### Work instruction
As soon as the line containing "Phe15Arg was flagged" appears in the material below, start returning lines exactly, and end with the line containing "## The second".

### Information provided
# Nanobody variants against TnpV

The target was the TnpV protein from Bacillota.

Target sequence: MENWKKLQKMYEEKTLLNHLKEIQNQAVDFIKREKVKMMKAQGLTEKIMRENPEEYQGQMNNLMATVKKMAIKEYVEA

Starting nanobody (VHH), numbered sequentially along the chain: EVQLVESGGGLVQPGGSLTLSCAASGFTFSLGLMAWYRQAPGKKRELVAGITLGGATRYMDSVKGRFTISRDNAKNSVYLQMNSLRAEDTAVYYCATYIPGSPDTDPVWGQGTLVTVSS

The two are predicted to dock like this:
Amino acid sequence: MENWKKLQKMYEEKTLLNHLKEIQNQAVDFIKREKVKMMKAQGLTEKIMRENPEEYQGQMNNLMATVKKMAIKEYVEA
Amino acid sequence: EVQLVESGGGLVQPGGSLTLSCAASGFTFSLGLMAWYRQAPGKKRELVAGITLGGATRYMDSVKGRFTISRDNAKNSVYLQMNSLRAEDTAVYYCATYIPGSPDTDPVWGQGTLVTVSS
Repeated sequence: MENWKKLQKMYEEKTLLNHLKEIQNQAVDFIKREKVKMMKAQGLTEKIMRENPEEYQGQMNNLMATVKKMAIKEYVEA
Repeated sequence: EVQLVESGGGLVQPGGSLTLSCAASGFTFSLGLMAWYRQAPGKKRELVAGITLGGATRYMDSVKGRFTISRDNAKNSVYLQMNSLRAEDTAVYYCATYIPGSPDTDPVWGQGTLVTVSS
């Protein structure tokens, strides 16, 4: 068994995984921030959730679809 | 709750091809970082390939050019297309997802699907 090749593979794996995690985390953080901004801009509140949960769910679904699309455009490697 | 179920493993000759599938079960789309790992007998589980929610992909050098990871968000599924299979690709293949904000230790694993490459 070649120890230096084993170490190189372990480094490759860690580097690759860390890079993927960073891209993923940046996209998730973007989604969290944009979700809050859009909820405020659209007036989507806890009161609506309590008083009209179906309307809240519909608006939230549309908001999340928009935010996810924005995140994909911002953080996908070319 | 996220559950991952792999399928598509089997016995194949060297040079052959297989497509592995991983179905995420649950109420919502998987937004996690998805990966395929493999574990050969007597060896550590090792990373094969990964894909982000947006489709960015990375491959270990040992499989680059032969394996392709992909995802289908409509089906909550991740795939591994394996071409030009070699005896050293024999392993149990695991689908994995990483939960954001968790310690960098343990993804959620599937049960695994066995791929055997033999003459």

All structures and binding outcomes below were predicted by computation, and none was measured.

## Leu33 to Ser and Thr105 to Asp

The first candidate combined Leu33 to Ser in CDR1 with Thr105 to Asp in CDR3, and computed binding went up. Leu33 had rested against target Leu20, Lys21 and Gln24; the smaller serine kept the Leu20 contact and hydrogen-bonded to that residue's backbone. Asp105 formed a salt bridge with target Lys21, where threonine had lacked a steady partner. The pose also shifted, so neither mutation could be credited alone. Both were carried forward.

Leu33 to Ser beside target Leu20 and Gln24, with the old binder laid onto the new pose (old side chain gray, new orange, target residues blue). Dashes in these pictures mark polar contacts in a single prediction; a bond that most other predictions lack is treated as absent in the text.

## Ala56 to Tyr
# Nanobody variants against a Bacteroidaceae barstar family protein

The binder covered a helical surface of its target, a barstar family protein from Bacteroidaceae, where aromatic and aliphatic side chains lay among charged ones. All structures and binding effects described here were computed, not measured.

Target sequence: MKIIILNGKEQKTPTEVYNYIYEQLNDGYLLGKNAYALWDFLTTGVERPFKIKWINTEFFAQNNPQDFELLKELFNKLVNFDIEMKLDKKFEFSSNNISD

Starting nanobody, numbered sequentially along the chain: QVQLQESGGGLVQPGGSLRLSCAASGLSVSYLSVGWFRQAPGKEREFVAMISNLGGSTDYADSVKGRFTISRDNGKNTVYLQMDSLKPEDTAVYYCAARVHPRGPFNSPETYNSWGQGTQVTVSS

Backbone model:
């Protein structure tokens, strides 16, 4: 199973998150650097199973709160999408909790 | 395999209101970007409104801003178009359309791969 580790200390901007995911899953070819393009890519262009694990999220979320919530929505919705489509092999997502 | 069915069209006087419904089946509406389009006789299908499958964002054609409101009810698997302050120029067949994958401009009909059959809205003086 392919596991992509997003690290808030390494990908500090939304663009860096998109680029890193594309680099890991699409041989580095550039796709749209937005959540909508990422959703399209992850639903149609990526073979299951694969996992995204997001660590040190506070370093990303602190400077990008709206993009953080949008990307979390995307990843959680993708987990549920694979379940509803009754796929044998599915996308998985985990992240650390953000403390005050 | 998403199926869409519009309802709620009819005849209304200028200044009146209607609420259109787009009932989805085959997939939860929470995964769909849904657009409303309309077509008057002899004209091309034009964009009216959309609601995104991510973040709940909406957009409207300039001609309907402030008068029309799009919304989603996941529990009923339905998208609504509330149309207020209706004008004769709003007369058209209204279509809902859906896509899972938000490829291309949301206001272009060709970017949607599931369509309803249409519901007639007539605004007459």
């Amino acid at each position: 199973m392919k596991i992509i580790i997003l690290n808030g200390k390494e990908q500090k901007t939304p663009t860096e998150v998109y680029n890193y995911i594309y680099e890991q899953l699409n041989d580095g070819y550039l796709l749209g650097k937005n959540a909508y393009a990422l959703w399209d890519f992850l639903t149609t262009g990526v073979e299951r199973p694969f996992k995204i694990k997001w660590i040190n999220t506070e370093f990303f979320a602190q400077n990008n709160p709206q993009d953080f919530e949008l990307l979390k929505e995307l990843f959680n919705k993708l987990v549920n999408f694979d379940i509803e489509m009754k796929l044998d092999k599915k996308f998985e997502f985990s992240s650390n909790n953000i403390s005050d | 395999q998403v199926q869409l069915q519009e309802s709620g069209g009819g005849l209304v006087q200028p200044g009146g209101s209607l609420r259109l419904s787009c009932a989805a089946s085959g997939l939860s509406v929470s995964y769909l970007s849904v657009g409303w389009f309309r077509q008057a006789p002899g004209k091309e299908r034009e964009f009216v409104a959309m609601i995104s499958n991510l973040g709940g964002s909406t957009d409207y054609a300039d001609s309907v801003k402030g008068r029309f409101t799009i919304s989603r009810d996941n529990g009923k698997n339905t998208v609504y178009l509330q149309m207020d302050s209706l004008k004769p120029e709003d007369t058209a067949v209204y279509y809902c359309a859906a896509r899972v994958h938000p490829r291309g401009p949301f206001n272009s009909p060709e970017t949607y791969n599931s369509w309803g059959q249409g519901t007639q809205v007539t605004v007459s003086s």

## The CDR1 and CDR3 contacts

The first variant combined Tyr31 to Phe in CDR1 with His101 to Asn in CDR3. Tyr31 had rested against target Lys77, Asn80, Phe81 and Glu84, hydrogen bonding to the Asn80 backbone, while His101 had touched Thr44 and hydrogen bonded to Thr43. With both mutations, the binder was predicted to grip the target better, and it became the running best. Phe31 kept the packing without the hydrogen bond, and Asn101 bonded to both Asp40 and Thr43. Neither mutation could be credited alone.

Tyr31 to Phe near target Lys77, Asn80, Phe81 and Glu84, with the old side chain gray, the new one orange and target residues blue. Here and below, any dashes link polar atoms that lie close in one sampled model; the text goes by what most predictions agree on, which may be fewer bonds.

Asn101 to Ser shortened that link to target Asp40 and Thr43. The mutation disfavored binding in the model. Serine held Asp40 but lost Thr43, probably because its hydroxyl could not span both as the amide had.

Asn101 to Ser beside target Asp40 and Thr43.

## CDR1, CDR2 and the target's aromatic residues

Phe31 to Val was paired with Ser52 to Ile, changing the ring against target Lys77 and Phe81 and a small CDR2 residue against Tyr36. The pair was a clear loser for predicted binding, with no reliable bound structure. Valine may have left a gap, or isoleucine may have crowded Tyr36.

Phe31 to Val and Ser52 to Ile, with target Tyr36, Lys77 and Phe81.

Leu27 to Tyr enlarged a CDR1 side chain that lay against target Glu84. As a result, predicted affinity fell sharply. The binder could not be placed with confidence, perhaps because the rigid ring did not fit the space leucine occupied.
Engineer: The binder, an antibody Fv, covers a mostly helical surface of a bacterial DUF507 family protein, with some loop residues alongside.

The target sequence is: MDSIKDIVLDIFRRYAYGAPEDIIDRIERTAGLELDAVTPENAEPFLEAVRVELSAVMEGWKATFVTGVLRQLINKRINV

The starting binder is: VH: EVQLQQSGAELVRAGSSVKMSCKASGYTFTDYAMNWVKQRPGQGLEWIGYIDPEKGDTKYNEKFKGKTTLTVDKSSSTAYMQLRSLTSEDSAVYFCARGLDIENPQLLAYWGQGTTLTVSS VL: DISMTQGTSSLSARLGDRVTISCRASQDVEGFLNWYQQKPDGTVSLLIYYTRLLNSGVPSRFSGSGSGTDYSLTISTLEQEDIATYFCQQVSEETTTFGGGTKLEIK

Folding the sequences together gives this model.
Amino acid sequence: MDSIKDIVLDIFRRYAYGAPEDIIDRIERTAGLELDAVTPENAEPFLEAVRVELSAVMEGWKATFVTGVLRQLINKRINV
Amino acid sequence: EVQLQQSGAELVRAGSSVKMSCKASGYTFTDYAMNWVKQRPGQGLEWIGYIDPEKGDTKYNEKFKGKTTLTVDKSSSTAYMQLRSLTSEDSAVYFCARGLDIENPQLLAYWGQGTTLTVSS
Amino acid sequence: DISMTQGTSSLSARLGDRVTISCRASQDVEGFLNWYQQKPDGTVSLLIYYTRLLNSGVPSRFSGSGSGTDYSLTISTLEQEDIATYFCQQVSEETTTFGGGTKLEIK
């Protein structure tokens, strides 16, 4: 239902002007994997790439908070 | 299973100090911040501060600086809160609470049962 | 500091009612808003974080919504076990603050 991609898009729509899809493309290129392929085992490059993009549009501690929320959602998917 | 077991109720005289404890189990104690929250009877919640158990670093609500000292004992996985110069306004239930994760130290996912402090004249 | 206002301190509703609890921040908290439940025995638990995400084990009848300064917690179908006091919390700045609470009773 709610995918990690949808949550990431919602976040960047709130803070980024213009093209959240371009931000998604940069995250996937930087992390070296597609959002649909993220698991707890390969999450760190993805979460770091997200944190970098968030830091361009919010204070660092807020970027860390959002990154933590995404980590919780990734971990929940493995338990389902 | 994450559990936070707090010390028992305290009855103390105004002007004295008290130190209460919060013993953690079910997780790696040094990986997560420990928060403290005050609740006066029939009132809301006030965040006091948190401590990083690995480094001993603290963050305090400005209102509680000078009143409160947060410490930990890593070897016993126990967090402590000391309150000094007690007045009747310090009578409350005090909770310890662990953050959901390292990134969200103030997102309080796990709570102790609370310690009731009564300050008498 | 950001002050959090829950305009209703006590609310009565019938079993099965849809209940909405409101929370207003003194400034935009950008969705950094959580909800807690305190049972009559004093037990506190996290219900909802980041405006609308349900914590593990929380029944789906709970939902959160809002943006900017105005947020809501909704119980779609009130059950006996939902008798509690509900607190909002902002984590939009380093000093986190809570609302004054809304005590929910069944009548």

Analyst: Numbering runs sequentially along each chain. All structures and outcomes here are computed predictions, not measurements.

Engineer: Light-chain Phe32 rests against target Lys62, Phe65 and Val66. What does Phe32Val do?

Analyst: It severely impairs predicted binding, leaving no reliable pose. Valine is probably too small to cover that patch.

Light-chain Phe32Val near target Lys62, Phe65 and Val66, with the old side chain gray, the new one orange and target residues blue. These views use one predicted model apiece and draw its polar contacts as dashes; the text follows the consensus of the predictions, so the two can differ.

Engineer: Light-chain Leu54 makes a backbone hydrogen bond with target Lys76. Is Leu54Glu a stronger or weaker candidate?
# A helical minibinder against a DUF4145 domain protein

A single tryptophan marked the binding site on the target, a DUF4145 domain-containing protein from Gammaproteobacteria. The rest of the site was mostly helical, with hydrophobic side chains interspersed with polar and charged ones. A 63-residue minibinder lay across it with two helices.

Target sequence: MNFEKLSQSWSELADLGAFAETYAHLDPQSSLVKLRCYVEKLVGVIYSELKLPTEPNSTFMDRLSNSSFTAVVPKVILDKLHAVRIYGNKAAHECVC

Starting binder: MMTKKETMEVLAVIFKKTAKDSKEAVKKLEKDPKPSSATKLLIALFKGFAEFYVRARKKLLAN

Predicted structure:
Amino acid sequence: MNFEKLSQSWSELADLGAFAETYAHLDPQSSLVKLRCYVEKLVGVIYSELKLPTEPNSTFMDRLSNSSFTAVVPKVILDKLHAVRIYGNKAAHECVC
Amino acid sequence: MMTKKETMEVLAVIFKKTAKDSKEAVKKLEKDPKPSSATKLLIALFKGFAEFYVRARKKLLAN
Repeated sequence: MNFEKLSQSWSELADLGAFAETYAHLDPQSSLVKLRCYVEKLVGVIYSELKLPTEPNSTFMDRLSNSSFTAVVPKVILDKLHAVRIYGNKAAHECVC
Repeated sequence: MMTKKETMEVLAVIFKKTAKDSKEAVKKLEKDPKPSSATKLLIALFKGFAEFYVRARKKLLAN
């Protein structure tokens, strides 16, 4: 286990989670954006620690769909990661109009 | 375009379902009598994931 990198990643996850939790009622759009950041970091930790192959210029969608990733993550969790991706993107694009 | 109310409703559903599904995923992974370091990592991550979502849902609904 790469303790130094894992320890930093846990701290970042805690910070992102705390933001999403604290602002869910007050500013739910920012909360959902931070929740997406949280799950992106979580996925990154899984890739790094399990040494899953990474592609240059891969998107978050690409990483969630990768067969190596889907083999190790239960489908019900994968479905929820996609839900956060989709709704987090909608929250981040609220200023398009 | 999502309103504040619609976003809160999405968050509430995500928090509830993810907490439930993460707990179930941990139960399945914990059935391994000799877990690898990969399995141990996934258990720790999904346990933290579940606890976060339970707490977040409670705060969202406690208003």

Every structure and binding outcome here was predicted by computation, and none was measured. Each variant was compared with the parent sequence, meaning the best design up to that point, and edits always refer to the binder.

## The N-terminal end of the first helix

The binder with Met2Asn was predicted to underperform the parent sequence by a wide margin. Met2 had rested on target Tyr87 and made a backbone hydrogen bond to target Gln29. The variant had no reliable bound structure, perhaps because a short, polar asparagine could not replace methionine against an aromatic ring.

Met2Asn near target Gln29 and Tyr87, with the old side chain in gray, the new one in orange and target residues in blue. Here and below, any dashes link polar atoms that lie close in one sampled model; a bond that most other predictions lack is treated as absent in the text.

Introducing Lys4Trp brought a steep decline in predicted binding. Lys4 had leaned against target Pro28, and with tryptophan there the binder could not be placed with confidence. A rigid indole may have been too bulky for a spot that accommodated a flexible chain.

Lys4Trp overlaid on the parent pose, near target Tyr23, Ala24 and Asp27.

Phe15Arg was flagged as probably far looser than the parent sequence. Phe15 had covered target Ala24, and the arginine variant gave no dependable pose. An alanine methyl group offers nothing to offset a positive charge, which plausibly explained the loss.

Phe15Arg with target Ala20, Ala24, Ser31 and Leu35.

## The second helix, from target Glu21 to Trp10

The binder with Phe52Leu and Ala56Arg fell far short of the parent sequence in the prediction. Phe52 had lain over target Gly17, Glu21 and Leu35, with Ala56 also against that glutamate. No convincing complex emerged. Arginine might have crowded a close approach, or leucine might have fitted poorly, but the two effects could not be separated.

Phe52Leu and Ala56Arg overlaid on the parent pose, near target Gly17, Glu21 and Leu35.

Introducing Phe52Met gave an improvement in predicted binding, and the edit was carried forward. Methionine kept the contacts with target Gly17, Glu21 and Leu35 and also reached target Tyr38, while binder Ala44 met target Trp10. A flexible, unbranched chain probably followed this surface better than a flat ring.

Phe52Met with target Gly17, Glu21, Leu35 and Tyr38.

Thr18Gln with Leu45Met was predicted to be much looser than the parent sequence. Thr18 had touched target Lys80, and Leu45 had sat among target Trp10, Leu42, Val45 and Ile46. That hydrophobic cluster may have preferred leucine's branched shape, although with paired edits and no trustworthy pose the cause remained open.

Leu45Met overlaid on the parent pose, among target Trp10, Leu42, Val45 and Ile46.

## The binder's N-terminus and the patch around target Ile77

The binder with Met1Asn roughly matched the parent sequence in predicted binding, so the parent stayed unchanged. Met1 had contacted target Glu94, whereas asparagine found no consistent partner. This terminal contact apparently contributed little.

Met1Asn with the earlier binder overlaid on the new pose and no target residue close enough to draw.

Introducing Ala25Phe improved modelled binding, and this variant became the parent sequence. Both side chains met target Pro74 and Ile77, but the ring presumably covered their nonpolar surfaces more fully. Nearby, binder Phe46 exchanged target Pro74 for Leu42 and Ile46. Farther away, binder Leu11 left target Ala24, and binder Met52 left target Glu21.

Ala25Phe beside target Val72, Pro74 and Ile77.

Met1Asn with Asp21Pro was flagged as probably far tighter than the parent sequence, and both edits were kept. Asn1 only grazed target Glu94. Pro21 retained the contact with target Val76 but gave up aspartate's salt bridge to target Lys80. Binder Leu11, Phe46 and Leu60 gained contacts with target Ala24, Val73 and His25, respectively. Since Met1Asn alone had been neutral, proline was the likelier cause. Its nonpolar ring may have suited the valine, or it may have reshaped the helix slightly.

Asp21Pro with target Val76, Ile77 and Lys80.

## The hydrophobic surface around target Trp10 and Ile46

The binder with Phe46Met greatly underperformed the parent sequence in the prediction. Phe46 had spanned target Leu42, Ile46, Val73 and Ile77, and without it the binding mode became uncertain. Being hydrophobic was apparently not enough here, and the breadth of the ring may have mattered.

### Exercise output
Phe15Arg was flagged as probably far looser than the parent sequence. Phe15 had covered target Ala24, and the arginine variant gave no dependable pose. An alanine methyl group offers nothing to offset a positive charge, which plausibly explained the loss.

Phe15Arg with target Ala20, Ala24, Ser31 and Leu35.

## The second helix, from target Glu21 to Trp10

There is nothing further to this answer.